(WHAT TO PRODUCE): Could you show all lines in the entries below that contain the string "Repeated"?

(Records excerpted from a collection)
[Start of Attachment]
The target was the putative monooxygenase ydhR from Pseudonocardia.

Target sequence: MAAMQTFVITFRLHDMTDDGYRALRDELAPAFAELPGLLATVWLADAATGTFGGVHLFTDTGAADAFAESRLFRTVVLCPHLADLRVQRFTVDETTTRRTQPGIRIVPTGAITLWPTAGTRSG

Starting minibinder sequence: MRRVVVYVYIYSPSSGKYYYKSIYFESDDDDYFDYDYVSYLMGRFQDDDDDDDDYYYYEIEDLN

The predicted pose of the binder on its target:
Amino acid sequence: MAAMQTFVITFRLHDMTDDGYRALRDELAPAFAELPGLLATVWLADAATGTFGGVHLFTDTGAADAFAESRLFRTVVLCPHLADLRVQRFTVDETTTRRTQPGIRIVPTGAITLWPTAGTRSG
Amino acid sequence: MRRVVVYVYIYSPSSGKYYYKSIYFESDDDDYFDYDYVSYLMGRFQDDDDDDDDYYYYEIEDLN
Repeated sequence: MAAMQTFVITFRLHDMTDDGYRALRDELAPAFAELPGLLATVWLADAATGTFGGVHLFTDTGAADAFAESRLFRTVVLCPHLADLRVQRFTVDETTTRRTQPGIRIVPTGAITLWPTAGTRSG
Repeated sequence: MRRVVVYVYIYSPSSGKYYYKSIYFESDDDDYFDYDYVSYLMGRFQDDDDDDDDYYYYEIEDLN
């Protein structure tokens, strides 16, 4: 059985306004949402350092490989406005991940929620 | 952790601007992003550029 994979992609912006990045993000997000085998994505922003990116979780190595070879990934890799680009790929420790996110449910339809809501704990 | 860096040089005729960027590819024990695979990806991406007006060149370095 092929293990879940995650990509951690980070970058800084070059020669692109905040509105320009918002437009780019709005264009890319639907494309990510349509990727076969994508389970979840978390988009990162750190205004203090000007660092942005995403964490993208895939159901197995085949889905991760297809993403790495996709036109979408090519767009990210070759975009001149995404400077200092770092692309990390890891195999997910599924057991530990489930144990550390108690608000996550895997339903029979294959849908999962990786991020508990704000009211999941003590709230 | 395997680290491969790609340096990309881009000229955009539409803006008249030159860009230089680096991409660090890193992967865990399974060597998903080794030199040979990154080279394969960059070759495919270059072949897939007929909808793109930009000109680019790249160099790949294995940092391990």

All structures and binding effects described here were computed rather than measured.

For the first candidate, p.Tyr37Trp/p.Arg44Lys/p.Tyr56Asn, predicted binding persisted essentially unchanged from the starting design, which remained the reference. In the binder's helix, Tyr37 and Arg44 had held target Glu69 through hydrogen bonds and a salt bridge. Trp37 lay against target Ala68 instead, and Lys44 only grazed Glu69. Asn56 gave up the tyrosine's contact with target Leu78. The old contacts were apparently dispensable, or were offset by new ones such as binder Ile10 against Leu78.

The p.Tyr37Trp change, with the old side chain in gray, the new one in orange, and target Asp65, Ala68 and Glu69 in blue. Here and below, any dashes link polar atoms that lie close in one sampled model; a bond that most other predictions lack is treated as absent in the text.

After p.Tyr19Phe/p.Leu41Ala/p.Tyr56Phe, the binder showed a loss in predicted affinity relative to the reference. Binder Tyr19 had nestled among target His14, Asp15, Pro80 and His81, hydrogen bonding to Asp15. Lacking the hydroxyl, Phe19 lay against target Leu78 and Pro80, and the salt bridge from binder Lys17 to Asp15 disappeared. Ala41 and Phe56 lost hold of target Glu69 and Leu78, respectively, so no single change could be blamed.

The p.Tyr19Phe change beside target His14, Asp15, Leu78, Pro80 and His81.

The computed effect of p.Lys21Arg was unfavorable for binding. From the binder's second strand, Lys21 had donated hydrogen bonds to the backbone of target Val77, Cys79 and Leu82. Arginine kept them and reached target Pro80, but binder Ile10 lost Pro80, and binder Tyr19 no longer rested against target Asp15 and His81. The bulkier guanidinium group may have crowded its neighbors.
[End of Attachment]
(TASK SOLUTION):
Repeated sequence: MAAMQTFVITFRLHDMTDDGYRALRDELAPAFAELPGLLATVWLADAATGTFGGVHLFTDTGAADAFAESRLFRTVVLCPHLADLRVQRFTVDETTTRRTQPGIRIVPTGAITLWPTAGTRSG
Repeated sequence: MRRVVVYVYIYSPSSGKYYYKSIYFESDDDDYFDYDYVSYLMGRFQDDDDDDDDYYYYEIEDLN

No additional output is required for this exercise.